The inclusion of an additional dimension to the triple bottom line, namely, systems thinking, possibly can bring individual spirituality and systems consciousness as a fundamental tool to advert exemptionalism and anthropocentrism by tuning humans into the natural world again, to demonstrate the interconnectedness within nature. The challenges of climate change are in fact a wakeup call for our species to return to appreciate nature again, as we abandoned the interconnectedness with the natural world when we became “civilized.” As population expands and we conquer other species’ habitats and transform environments to accommodate our indulgence, we have turned our minds away from our essence and became subservient to our own predatory domination to nature. If measures are not taken to remediate this unsustainable trend, the devastation will not only eliminate other species, but humans as well. As we are biologically designed for survival and self-preservation, eventually we will turn against each other. Thus, the idea of the quadruple bottom line was presented, which includes the spiritual component.
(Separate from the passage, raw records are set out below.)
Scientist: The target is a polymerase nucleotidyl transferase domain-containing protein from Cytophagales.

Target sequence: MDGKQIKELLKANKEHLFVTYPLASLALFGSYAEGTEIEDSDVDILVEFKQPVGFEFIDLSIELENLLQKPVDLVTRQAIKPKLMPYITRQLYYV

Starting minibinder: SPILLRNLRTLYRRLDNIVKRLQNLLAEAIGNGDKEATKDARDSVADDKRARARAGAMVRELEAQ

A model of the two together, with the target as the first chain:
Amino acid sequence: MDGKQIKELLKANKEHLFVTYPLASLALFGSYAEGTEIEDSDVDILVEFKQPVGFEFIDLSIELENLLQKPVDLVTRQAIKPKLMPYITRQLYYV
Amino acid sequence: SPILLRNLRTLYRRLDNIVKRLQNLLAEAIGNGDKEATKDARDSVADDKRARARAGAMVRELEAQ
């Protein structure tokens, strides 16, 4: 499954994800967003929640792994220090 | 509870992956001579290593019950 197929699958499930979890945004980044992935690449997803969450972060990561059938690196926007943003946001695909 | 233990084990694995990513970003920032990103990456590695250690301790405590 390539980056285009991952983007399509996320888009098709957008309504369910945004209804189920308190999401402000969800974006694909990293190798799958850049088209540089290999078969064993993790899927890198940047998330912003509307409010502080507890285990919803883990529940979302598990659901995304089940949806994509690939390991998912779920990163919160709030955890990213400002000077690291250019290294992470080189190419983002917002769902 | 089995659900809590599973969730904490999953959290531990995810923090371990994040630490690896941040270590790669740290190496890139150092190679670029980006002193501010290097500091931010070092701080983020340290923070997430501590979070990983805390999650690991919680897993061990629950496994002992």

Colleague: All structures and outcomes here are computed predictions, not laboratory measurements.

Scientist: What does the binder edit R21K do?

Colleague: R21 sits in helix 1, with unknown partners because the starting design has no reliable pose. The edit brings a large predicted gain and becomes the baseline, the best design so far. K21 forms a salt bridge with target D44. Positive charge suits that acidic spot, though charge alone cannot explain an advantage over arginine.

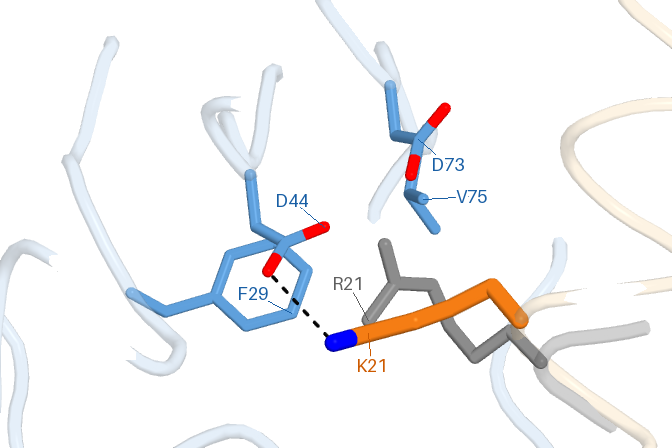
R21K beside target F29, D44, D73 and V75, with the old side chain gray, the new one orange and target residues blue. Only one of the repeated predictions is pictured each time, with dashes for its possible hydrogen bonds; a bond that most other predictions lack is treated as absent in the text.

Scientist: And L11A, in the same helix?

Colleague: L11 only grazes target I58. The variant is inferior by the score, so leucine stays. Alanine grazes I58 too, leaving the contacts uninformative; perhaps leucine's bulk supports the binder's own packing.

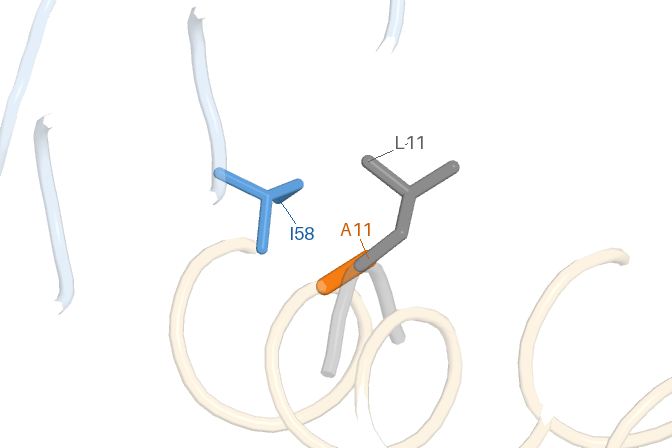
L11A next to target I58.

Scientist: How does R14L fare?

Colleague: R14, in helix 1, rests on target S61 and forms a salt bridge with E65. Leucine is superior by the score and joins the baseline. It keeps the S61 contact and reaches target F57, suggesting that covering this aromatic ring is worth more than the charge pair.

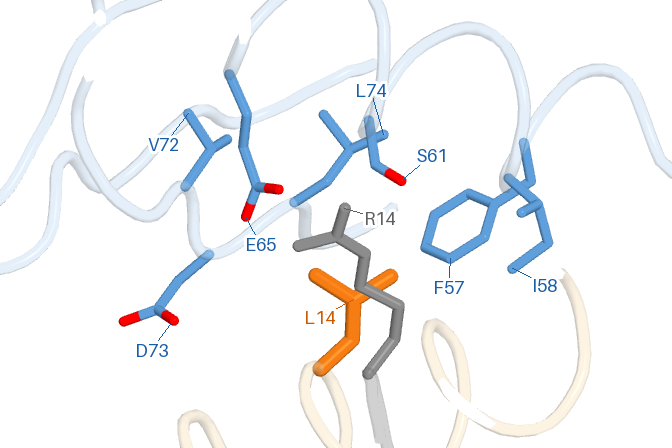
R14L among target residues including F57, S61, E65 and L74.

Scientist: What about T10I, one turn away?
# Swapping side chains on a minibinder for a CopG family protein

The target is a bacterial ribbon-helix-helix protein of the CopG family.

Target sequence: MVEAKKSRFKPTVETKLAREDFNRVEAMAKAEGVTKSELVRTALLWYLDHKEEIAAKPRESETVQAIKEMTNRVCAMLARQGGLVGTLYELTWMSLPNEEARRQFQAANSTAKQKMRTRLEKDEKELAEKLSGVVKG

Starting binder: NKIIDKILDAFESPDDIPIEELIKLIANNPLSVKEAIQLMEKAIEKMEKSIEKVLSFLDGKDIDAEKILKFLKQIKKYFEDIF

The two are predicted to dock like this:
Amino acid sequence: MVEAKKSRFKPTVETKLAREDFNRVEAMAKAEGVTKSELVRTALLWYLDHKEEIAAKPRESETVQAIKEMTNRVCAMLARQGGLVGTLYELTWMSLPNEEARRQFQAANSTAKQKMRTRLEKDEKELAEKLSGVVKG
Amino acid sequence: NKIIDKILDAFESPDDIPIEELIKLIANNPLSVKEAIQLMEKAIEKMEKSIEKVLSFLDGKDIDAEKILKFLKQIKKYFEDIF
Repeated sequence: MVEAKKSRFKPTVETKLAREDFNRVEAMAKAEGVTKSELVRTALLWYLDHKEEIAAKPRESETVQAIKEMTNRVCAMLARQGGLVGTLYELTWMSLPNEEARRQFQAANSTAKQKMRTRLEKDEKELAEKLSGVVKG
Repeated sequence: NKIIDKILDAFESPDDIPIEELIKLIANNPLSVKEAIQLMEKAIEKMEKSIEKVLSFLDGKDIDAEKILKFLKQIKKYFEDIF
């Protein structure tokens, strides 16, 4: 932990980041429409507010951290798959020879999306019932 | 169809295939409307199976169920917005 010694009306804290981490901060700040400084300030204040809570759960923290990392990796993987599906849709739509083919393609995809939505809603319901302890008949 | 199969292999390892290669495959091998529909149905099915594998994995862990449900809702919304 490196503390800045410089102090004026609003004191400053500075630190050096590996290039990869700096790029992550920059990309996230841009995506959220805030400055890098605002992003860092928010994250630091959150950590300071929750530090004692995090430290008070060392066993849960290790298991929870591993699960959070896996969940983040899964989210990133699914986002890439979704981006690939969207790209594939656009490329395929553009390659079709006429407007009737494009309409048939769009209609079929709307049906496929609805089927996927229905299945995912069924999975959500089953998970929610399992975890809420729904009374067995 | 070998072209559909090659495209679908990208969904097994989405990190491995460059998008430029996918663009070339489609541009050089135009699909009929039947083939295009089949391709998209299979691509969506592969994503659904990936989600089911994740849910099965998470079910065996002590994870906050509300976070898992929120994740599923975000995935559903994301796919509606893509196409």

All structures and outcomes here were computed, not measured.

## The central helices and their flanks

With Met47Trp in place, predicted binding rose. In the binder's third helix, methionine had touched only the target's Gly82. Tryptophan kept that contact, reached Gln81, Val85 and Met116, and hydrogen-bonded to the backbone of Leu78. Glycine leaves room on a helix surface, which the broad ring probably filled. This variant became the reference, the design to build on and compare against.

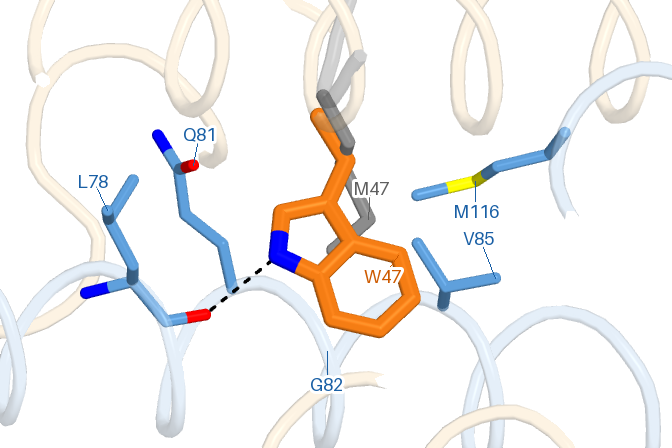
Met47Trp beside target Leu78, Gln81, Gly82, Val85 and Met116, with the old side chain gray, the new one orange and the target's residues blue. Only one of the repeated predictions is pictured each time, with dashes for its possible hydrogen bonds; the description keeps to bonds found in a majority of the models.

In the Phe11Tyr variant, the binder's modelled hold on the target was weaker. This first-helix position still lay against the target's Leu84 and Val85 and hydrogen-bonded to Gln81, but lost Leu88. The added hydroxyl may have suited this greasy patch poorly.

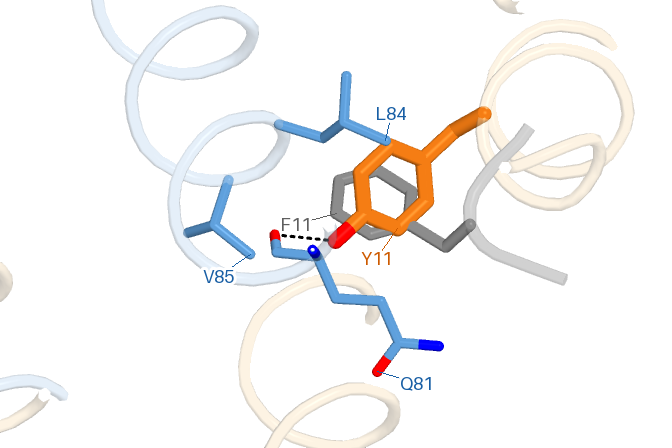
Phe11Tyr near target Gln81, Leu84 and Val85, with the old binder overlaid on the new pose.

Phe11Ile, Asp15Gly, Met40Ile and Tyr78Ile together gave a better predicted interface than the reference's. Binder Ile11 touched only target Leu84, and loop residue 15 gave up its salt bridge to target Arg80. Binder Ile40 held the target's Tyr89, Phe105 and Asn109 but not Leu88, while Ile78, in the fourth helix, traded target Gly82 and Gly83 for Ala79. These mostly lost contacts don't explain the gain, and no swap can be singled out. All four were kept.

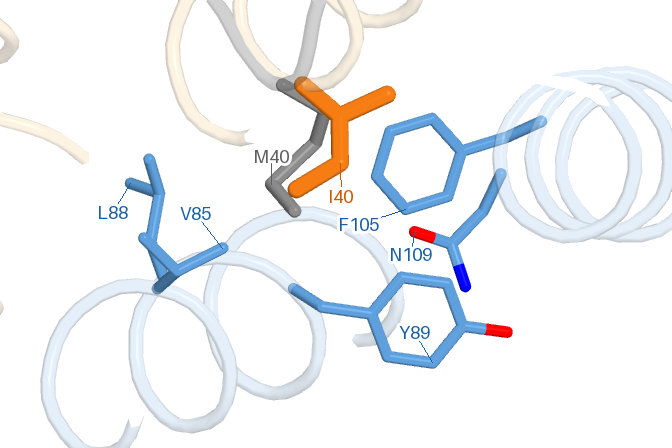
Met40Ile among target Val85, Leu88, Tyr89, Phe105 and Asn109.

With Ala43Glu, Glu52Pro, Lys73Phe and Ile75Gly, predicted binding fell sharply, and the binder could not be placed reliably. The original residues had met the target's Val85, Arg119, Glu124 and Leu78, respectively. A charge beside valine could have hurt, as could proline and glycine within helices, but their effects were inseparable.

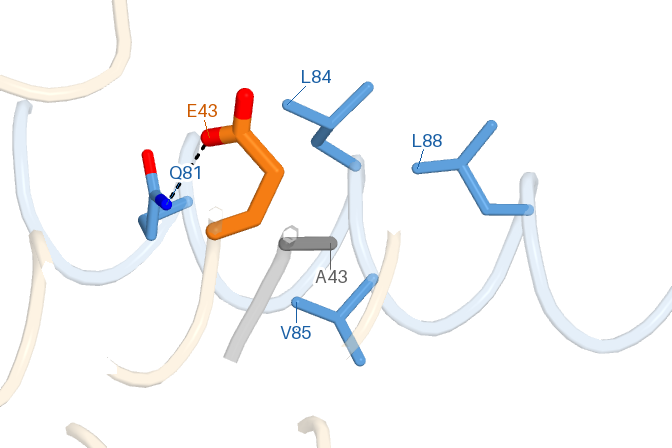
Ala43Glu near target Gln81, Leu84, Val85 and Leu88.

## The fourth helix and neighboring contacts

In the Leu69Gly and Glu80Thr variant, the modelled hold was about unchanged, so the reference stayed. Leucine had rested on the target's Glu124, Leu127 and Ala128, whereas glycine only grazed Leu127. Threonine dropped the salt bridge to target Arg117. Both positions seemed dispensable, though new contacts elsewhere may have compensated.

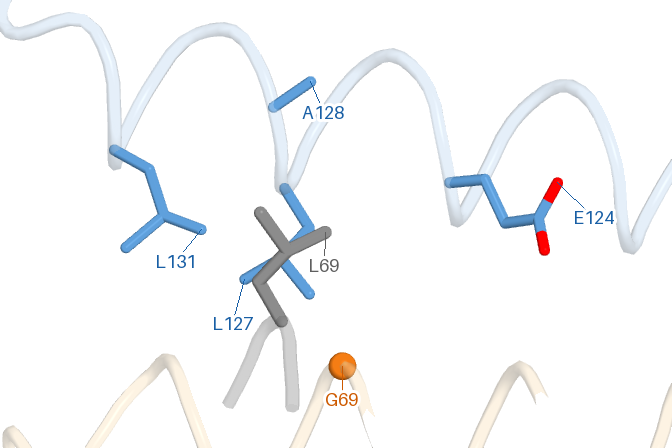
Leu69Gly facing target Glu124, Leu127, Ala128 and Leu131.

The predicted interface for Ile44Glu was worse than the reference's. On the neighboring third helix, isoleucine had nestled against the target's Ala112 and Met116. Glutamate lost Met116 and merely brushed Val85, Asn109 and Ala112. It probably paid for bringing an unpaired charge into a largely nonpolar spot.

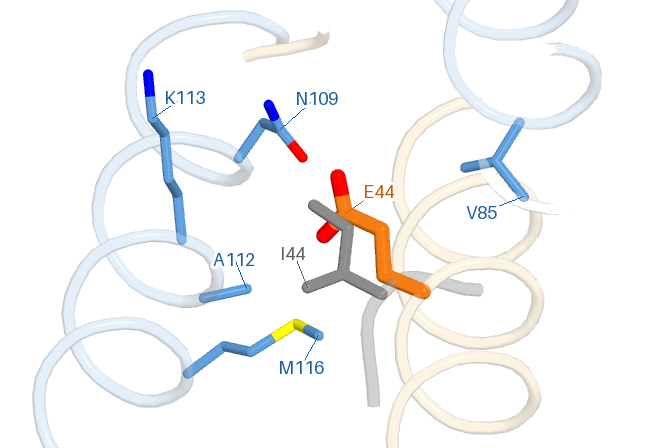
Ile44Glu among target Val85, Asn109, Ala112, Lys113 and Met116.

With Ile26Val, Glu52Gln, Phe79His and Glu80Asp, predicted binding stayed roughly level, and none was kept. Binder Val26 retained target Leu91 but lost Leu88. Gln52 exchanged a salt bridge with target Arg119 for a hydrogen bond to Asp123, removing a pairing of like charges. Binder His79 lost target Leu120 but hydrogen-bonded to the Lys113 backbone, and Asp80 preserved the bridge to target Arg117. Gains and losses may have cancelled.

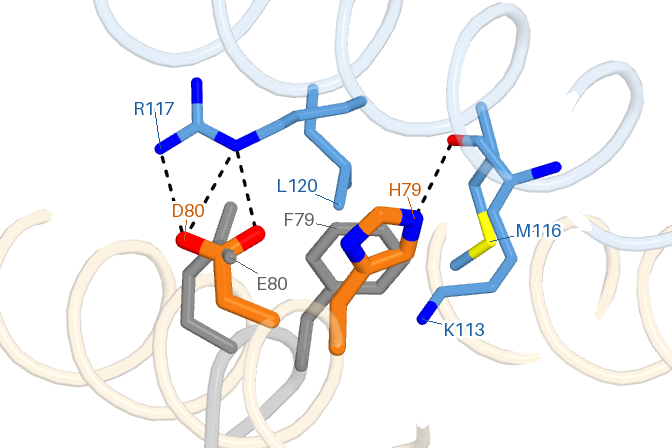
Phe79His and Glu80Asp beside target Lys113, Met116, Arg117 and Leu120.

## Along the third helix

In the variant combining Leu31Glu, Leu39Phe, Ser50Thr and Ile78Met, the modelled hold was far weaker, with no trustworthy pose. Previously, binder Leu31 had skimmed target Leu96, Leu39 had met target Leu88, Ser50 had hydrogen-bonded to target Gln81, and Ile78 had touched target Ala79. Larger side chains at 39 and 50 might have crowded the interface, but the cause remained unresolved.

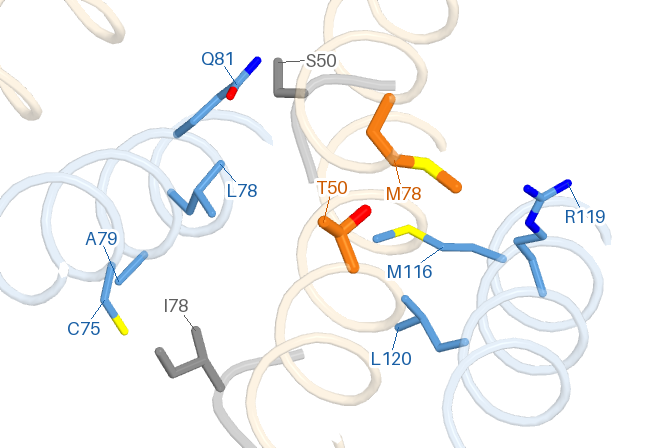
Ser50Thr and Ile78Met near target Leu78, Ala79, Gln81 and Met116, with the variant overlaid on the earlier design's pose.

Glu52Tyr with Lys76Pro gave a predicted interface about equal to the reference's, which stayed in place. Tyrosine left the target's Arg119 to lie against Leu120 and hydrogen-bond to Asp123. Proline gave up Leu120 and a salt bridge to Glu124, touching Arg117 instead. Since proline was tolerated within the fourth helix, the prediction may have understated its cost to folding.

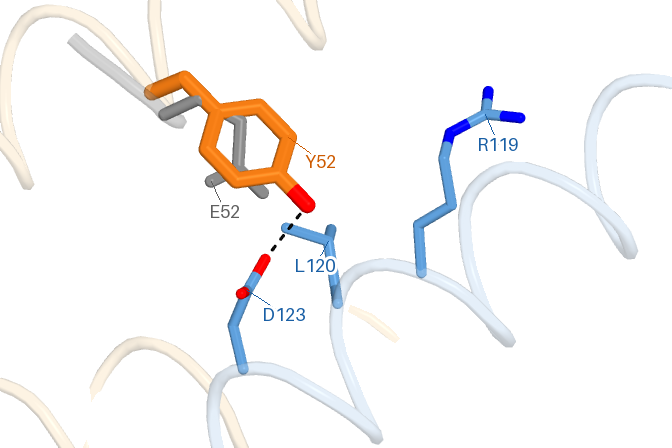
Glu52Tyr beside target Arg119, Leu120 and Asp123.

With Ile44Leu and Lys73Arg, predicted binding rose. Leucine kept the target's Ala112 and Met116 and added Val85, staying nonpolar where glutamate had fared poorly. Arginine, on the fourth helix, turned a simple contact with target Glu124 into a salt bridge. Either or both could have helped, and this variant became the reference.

In this study by no means are all problems of understanding human behavior toward sustainability well posed, let alone solved. I hope I have thrown some light on these problems and possibly a promising intervention through education as a contribution that I, as an instructor at a higher education institution, may be able to do during my career. Sustainability has a transdisciplinary character and cannot be approached from the environmental science and technological perspective alone, but also by the psychological and social sciences perspectives as well. As a last note, environmental knowledge does not translate into sustainable behavior because sustainability involves a change in mindset and worldview in order to affect behavior. Worldviews do not depend on knowledge, but knowledge may depend on worldviews.
In conclusion, transformative learning strategies may be applied in higher education to promote genuine attitudes toward sustainability. The uniqueness of the present study was in the identification of a lack of appreciation for the natural world identified both in business students as well as green organization personnel involved with sustainable development. Another important finding was that early childhood exposure to nature may be a predictor of pro-environmental behavior and behavioral intention. Interestingly enough, adulthood exposure to nature or an event of extreme wonder was also observed in this study, suggesting that transformative learning may occur in higher education. Consequently, contact with nature may provide an opportunity for transformative learning, and should be implemented in curriculum design and educational model in concurrence that common sense tells us that we need nature, nature does not need us.